Die Kleider des Toten lagen im Nebenzimmer.
»Da, das Hemd, Sir -«, sagte der eine Beamte, »ich kann mir die blauen Flecken auf der Brust nicht erklären.«
Larry breitete das zusammengewickelte Hemd unter der Lampe auseinander. Ein Frackhemd, kaum getrocknet, auf der Brust, deutlich sichtbar, blaurote Flecken.
»Tintenstiftflecken.« Der verschwundene Bleistift fiel ihm ein. Was sollten aber diese drei unregelmäßigen Reihen von Krähenfüßen und Haken bedeuten?
Da kam ihm eine Idee. Rasch drehte er das Hemd um. Auf die hintere Innenseite des Hemdes waren drei Zeilen geschrieben worden - mit Tintenstift. Die Schrift hatte auf die Vorderseite des nassen Hemdes abgefärbt und die Flecken verursacht.

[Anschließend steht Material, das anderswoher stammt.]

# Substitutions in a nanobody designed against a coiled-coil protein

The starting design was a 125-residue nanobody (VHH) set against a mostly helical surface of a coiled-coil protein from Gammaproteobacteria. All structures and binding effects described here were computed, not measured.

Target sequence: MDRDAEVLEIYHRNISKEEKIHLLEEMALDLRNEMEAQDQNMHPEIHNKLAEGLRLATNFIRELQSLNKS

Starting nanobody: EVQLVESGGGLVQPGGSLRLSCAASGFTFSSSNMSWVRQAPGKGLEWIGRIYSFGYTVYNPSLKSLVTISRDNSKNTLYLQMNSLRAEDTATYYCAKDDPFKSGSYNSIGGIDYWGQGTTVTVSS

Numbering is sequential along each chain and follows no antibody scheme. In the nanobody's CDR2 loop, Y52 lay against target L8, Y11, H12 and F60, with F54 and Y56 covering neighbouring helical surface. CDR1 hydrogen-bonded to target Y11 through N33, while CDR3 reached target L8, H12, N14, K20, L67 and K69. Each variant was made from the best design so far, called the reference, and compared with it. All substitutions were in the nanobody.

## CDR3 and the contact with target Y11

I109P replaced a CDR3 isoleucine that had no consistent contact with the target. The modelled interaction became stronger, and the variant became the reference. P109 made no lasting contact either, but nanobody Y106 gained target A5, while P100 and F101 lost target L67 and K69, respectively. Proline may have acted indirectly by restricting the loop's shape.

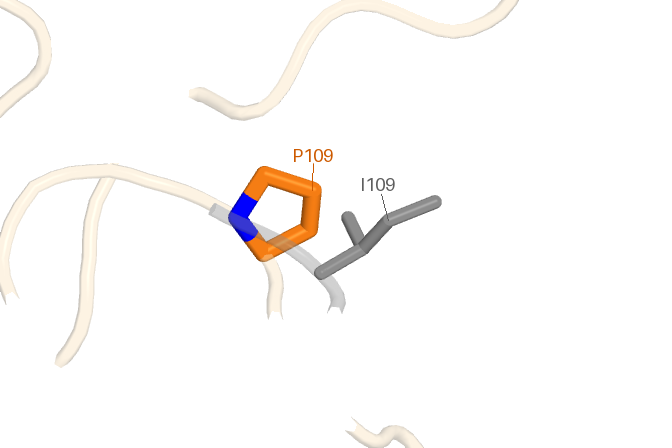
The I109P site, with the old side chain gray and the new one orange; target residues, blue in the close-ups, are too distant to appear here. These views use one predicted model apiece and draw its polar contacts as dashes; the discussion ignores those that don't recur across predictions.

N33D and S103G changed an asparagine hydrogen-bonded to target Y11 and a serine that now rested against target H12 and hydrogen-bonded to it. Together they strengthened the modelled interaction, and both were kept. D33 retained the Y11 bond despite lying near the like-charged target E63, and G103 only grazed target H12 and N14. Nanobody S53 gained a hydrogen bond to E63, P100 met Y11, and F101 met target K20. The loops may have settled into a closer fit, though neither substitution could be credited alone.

Die Buchstaben waren etwas verlaufen, aber man konnte noch deutlich lesen:
›Den Tod vor Augen vermache ich, Gordon Stuart aus Calgary, Merryhill Ranch, mein ganzes Vermögen meiner Tochter Clarissa und bitte die Gerichte, dies als meinen letzten Willen und mein Testament anerkennen zu wollen. - Gordon Stuart.‹
Darunter stand noch eine fast unleserliche, abgebrochene Zeile:
›O... hat mich in eine Falle...‹
»Das ist das merkwürdigste Testament, das mir je unter die Augen gekommen ist.«
Larry legte das Hemd weg, ging in die Leichenkammer zurück und untersuchte den Toten noch einmal. Eine Hand war zusammengekrampft, was die Ärzte offenbar übersehen hatten. Als er mit größter Anstrengung die Finger auseinanderbog, fiel mit leichtern Klingen etwas auf den Steinfußboden. Er bückte sich danach, es war ein zerbrochener Manschettenknopf mit eigenartigem Muster - ein Kranz kleiner Diamanten auf schwarzem Emaillegrund. Er suchte noch einmal gründlich, ohne jedoch etwas Neues finden zu können.

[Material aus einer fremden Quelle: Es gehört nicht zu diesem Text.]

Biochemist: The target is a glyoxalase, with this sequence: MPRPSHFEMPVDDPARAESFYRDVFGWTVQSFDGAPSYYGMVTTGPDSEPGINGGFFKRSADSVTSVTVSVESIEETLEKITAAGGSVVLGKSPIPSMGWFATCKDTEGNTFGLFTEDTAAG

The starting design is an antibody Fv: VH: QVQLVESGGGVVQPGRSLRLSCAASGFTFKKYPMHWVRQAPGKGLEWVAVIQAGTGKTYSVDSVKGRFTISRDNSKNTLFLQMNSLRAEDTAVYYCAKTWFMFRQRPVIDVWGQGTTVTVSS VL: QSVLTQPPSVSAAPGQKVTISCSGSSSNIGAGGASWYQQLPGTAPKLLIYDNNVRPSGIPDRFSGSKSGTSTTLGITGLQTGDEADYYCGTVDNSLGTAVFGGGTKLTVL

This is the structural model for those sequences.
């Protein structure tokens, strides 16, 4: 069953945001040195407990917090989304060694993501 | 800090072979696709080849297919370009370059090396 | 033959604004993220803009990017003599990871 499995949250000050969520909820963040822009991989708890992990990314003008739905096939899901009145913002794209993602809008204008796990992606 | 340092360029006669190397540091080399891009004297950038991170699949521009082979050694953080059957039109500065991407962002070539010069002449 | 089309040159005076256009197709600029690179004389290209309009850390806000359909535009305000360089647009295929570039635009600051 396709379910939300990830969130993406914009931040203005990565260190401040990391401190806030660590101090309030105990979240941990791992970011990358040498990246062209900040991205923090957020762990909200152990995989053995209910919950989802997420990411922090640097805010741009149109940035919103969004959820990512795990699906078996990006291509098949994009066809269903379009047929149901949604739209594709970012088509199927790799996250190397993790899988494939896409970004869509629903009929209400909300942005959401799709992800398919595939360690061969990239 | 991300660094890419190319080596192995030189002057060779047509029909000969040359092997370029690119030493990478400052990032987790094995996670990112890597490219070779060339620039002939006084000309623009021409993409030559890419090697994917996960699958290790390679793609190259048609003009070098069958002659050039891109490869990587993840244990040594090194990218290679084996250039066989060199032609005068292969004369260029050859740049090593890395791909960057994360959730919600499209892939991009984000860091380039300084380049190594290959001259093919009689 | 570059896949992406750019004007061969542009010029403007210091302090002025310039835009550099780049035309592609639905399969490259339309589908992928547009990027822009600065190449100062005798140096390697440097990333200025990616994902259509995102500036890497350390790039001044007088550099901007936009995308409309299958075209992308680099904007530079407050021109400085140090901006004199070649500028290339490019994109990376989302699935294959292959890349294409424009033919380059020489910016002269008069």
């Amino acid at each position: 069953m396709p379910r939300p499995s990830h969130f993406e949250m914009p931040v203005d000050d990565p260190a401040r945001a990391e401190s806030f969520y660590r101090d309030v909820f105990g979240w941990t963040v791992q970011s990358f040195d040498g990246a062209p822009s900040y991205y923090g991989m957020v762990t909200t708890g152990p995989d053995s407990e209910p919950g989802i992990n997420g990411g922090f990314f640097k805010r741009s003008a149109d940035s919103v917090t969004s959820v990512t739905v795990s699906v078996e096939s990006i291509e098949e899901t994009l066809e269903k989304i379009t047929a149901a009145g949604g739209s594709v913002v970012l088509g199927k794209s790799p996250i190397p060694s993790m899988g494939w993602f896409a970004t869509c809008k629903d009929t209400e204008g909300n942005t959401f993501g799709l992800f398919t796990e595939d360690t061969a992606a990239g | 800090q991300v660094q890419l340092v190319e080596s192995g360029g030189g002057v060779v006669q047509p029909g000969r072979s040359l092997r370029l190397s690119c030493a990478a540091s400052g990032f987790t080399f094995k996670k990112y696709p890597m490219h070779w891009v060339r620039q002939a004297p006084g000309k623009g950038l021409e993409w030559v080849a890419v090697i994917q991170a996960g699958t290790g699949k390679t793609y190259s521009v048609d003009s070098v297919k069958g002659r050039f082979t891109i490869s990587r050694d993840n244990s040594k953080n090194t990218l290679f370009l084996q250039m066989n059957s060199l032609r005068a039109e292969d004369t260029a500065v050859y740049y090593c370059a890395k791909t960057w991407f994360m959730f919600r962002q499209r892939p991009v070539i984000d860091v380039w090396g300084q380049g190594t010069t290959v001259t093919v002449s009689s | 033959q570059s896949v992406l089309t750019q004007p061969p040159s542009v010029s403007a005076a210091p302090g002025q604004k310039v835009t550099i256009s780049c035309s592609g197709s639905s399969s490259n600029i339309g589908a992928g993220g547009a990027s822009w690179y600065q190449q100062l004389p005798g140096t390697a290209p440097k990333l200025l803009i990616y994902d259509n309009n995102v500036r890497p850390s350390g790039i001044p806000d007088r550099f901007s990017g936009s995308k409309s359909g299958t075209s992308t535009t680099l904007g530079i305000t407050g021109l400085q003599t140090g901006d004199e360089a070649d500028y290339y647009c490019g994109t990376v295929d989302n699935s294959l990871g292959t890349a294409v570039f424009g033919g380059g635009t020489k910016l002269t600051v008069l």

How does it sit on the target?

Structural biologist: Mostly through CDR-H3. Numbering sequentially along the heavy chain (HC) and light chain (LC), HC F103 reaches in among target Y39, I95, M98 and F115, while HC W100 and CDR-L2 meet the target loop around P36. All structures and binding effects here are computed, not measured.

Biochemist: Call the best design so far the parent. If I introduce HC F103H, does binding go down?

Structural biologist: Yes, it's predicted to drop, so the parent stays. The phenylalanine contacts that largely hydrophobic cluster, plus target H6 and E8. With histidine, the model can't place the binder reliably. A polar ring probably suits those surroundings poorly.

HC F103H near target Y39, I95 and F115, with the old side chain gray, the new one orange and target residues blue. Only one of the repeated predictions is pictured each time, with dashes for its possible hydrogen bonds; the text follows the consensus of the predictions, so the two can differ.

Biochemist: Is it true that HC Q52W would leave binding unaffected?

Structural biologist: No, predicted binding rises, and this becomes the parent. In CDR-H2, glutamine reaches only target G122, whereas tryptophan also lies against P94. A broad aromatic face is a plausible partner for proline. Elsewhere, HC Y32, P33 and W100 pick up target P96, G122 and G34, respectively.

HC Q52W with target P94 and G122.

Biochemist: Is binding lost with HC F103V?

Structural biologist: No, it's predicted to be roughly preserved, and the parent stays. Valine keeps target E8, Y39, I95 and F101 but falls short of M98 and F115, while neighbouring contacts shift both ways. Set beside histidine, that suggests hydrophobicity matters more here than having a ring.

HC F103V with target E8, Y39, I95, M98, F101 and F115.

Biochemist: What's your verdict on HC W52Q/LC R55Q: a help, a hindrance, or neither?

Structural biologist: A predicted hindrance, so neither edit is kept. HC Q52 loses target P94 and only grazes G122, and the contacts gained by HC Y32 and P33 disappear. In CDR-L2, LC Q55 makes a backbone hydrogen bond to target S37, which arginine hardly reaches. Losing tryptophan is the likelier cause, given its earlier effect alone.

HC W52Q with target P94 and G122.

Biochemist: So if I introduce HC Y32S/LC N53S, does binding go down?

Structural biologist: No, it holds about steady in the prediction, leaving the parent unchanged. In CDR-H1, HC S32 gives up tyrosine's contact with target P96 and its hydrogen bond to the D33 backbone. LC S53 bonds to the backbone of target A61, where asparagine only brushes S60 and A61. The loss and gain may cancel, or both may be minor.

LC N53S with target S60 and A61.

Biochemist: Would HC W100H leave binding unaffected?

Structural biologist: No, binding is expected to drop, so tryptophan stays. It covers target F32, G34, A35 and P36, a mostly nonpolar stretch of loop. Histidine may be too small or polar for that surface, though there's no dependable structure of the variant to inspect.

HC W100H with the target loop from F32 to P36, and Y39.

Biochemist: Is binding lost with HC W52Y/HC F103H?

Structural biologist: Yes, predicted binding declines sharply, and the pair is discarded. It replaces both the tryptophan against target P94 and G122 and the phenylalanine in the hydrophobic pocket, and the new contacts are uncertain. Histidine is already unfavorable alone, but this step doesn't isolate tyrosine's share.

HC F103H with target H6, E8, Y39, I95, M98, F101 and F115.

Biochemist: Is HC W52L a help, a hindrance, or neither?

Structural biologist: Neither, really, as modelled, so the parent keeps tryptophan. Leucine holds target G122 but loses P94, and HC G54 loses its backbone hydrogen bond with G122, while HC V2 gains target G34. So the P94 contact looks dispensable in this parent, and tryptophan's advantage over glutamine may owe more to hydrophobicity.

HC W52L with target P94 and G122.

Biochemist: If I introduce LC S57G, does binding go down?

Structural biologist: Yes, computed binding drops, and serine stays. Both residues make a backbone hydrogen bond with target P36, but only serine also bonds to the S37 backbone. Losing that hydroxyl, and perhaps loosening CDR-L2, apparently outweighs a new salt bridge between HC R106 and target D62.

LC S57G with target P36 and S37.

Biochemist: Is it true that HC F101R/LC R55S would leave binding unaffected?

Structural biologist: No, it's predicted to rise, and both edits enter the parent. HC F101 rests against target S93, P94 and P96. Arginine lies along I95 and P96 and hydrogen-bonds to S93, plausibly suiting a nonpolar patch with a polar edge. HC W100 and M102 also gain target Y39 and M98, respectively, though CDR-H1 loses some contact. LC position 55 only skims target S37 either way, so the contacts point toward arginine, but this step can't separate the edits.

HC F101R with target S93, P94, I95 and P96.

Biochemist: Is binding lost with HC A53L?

Mit gerunzelter Stirn überlegte er krampfhaft. Welche Verbindung hatten alle die Einzelheiten miteinander? Ein Zusammenhang bestand, das wußte er - das Zusammentreffen Flimmer-Freds mit Dr. Judd, das Testament auf dem Frackhemd, und jetzt - der Manschettenknopf.
Mord! Er wußte, fühlte es - Mord!
6
Als er in sein Büro kam, setzte Miss Ward auf dem elektrischen Kocher Wasser für den Tee auf. Er stutzte.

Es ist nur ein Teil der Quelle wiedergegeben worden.